Il Cardinal Ratzinger, nell’intervista concessa a Peter Sewald ("Il sale della terra"), afferma, tra l’altro, che il celibato ecclesiastico è una consuetudine e non un dogma, dimenticando di aggiungere che si tratta di "consuetudine" imposta dall’alto e non certo di libera scelta della base. Afferma poi: "in pratica, con l’abolizione del celibato assisteremmo solo alla nascita di un nuovo tipo di problematica, quella dei preti divorziati". Se il rischio esiste è dovuto al fatto che uomini usciti da "quei" seminari e da "quei" conventi possono avere grandi difficoltà a rapportarsi serenamente e civilmente con una donna. Ma allora smettiamola di inseminare tra gli adolescenti e tra i giovani maschi il rifiuto sistematico delle donne! Smettiamo di immaginare la donna come essere impuro! Ritengo perciò che rimuovere il celibato obbligatorio favorisca una revisione dell’intero impianto ecclesiale: se accettiamo l’idea che un prete, un frate o una suora possano sposarsi, dovrà cambiare anche la loro preparazione, che dovrà essere più rispettosa dei diritti inalienabili della persona (sessualità, affettività e spirito critico). Antonio de Angelis, prete sposato dell’associazione "Vocatio", Genova.

Tra la religione e la donna c’è un problema.
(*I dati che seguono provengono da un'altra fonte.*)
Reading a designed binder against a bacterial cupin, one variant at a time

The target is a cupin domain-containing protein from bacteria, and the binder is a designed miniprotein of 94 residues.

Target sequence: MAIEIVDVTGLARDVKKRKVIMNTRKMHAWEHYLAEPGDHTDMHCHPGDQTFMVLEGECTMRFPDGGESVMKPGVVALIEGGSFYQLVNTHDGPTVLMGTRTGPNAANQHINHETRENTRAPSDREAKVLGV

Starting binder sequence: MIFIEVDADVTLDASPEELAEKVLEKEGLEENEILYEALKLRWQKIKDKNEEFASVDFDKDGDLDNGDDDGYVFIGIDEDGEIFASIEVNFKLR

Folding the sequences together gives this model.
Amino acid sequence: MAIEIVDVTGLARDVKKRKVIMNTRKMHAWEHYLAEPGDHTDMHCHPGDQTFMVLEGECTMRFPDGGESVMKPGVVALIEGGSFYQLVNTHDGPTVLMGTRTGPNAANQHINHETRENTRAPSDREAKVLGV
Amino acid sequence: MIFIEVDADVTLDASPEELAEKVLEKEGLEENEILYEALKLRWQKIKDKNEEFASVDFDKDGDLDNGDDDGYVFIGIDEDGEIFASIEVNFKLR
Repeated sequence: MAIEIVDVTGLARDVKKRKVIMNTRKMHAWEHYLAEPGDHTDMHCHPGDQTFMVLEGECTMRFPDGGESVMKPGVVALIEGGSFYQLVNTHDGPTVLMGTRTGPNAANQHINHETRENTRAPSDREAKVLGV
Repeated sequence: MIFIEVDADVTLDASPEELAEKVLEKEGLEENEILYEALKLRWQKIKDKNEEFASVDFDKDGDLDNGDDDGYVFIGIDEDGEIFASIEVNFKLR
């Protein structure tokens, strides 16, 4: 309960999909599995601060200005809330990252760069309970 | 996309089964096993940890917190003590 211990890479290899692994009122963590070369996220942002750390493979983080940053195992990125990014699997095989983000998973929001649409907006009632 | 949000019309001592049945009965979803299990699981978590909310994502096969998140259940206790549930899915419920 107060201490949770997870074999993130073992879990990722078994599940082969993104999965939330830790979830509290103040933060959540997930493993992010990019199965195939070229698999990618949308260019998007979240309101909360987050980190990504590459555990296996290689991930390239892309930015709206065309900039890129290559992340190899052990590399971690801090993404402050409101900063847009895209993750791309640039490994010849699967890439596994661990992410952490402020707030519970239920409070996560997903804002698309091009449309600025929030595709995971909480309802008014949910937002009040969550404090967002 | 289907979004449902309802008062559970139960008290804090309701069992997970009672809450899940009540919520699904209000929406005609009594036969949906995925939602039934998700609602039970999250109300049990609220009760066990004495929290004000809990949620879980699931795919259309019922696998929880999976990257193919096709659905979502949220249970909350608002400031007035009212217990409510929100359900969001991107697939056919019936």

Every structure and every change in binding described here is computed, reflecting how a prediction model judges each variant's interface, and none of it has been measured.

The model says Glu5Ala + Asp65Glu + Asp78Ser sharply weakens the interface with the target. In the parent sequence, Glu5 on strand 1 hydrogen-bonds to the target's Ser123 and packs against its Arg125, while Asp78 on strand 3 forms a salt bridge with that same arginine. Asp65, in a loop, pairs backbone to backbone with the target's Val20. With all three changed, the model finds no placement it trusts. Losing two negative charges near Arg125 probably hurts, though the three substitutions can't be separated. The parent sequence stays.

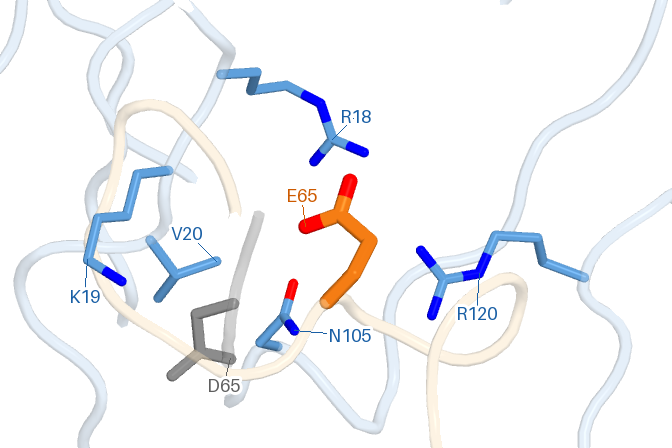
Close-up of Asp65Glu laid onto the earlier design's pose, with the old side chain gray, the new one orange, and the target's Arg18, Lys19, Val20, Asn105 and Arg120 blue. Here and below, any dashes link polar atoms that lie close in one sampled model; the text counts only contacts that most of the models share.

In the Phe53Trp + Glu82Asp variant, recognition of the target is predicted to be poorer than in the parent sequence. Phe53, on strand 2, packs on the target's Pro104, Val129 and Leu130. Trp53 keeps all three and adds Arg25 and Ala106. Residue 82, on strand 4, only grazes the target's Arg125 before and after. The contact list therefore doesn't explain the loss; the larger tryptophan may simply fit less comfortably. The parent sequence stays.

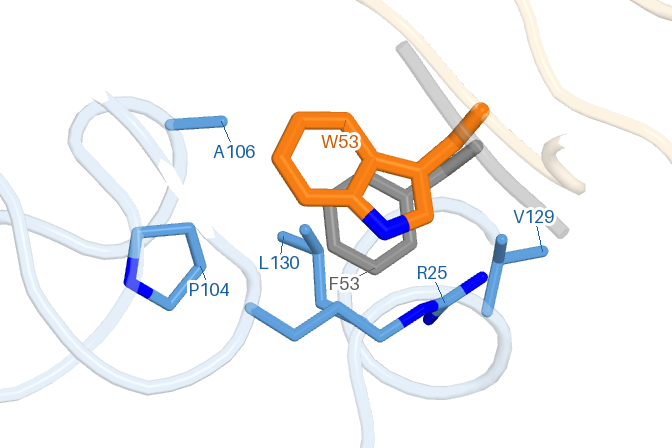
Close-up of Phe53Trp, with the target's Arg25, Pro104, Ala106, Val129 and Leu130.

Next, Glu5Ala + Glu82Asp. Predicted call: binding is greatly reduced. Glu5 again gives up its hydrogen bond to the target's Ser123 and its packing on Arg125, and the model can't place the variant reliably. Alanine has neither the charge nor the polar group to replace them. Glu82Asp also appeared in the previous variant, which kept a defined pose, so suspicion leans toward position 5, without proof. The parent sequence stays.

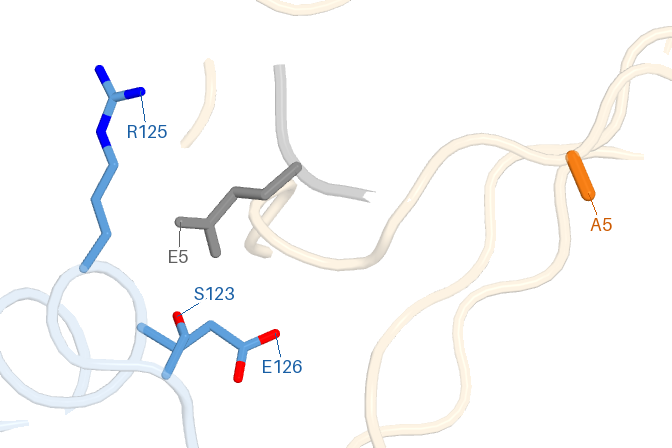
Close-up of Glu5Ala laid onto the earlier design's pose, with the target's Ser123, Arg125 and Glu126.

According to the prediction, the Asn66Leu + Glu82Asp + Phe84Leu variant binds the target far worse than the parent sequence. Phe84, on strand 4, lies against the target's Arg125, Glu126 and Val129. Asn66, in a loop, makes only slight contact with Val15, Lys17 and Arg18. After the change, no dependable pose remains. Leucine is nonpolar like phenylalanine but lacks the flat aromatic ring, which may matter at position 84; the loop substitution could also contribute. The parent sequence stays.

E qui non parlo solo della religione cristiana, ma anche di quella musulmana, di quella ebraica e in generale di tutte le religioni monoteiste che conoscono l’Uno (il Dio unico) e non il "Due" che, da che mondo è mondo, è maschio e femmina. Basta infatti congedarsi dalle religioni monoteiste e accostarsi a quelle politeiste per incontrare il tripudio del femminile. Lei mi obietterà: e i protestanti allora? E gli ortodossi? I pastori protestanti e i popi ortodossi sono sacerdoti con moglie che, forse proprio per compensare questa liceità che si sono concessi, hanno inventato delle morali così rigorose da fare impallidire la tolleranza della morale cattolica. Siccome però la consuetudine celibataria del mondo cattolico si è affermata nel mondo occidentale e ha fatto storia, voglio capire le ragioni di questa sua affermazione storica o per lo meno le macchine antropologiche e psicologiche che la sostengono. E qui ne individuo due, contestabilissime, ma non credo tanto. La donna ha familiarità con il concreto e capisce l’astratto parlando con un "tu" in carne e ossa che ha davanti a lei. Il maschio ha più familiarità con l’idea astratta e raggiunge il concreto passando attraverso quell’idea, o rubricando la cosa concreta tra i casi di quell’idea. In una metafora religiosa l’uomo conosce la donna parlando con Dio, la donna conosce Dio parlando con un uomo. Il sacerdote è la sublimazione del principio maschile: ama gli uomini perché ama Dio, non li incontra come un "tu" nel mondo, ma come figli di Dio. La seconda osservazione è più modesta perché psicologica, anche se poi le macchine psicologiche sono implacabili. Siccome le religioni sono nate anche come un sistema di regole le quali, come è noto, hanno il loro fondamento nel controllo del ventre che è metafora della concupiscenza, mi pare ovvio che solo interdicendo le pratiche della concupiscenza si possono ottenere dei buoni guardiani delle regole che, a loro volta, possono sublimare la concupiscenza nell’esercizio del potere, il quale, investito dalla libido sessuale interdetta alla meta, diventa esercizio rigoroso. Penso a questo punto di essermi inimicato donne e preti e quindi di aver contribuito a disgiungere quello che lei, caro don Antonio, vuole congiungere.